◆ **Exercise data**

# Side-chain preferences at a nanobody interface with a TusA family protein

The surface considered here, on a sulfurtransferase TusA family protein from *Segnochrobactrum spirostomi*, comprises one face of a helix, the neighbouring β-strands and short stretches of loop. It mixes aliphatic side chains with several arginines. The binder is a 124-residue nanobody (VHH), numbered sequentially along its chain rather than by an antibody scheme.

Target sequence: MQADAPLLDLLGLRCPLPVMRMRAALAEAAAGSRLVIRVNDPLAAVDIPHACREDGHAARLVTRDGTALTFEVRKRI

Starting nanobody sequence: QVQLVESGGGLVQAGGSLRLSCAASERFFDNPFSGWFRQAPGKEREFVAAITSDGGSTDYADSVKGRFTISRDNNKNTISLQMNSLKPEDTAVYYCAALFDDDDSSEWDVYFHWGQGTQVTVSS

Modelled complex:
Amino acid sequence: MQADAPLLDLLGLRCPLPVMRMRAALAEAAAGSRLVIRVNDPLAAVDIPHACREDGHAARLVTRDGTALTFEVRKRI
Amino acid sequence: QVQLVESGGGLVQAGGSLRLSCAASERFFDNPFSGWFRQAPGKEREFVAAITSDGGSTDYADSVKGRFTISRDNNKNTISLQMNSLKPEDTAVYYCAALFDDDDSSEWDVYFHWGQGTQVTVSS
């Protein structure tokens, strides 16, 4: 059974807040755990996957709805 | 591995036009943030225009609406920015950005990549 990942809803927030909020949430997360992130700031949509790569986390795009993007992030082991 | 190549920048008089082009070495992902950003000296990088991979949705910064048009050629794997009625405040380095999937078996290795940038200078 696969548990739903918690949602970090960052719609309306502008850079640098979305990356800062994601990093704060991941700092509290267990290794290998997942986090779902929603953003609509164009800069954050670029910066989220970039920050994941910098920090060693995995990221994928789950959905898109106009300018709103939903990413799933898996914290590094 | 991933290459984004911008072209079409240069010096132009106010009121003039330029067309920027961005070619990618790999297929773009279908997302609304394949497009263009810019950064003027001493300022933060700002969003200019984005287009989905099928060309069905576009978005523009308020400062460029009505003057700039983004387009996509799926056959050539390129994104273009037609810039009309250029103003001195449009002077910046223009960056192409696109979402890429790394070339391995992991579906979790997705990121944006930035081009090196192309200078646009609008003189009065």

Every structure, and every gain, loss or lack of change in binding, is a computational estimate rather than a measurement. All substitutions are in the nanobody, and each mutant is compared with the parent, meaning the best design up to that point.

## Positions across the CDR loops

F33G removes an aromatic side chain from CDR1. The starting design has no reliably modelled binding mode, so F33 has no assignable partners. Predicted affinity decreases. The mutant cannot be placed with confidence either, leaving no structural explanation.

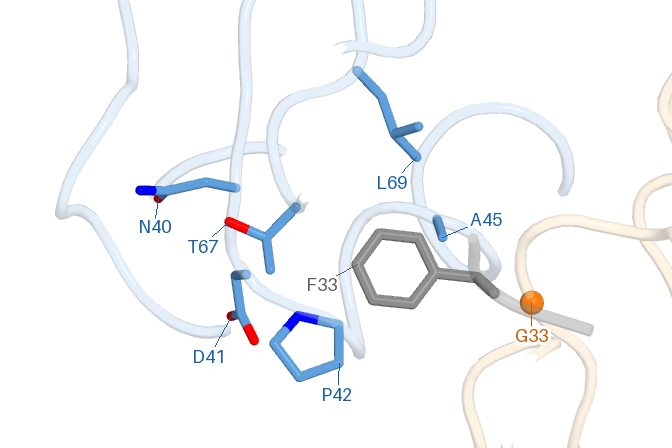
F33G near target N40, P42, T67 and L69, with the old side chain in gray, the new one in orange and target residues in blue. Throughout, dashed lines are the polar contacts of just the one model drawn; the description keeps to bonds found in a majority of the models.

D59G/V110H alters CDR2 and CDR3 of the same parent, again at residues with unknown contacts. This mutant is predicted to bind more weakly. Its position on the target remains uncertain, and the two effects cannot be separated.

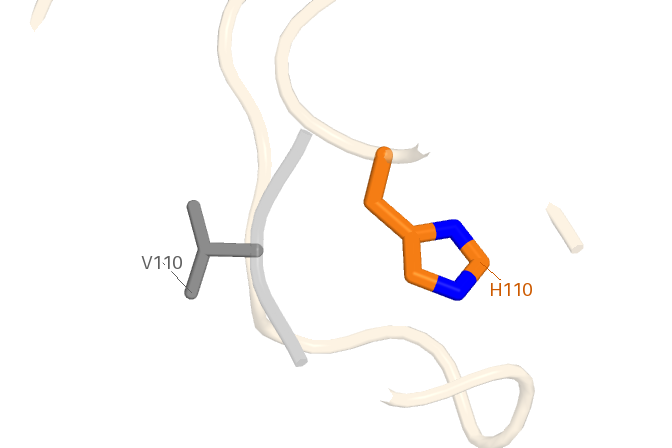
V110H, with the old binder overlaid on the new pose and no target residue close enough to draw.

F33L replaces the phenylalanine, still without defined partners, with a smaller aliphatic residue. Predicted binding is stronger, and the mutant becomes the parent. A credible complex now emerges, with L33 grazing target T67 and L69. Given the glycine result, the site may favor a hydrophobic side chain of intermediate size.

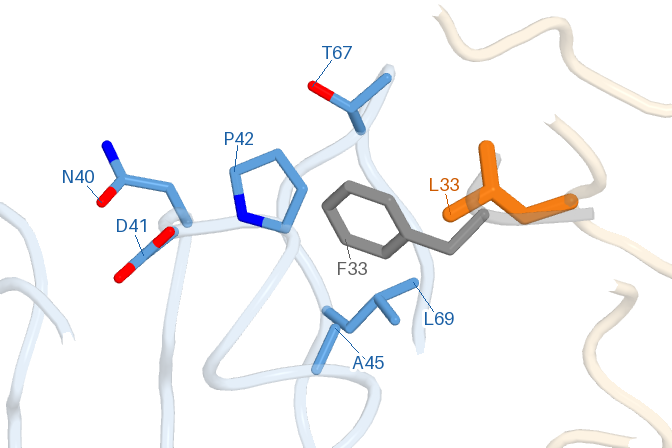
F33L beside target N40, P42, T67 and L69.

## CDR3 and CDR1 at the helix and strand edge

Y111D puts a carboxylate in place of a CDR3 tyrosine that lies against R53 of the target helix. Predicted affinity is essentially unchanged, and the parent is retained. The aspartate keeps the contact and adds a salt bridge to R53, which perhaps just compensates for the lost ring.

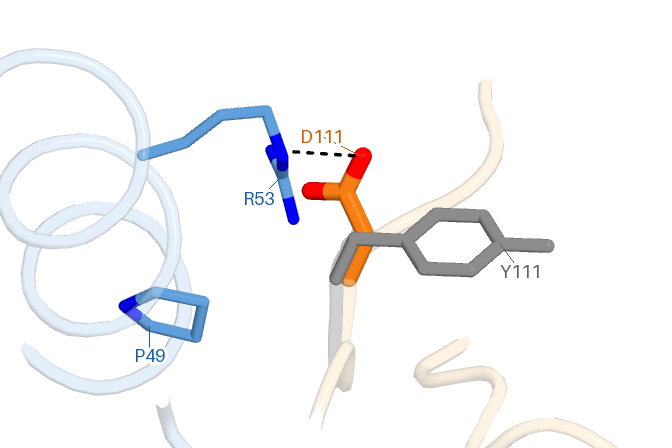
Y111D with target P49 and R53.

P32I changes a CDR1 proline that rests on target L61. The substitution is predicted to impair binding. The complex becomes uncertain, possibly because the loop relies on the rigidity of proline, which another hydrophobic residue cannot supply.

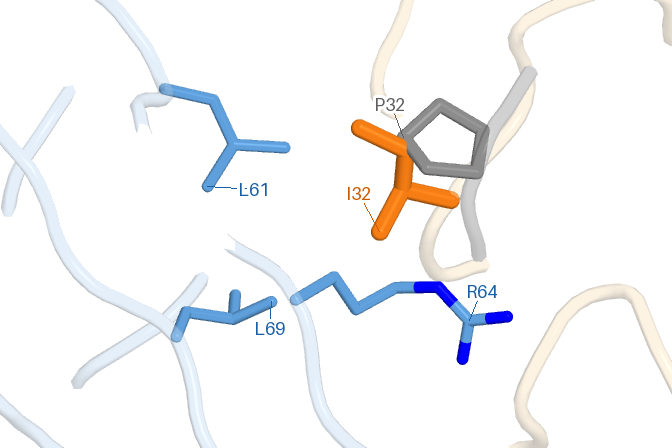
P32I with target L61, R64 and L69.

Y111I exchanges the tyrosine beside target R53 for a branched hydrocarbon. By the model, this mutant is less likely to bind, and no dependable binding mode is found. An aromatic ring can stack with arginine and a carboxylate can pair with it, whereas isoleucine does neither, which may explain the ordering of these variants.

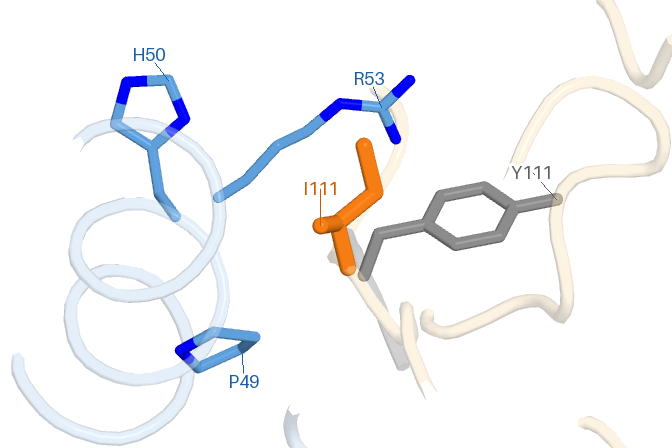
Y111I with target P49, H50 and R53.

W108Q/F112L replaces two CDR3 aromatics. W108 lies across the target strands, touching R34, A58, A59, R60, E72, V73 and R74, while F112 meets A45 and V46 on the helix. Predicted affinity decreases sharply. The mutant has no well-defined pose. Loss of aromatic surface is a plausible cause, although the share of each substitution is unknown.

◆ **What needs to be done**
Return, please, the lines of the data from the first through the line containing "The surface considered", both kept, exactly as they stand and nothing more.

◆ **Output below**
# Side-chain preferences at a nanobody interface with a TusA family protein

The surface considered here, on a sulfurtransferase TusA family protein from *Segnochrobactrum spirostomi*, comprises one face of a helix, the neighbouring β-strands and short stretches of loop. It mixes aliphatic side chains with several arginines. The binder is a 124-residue nanobody (VHH), numbered sequentially along its chain rather than by an antibody scheme.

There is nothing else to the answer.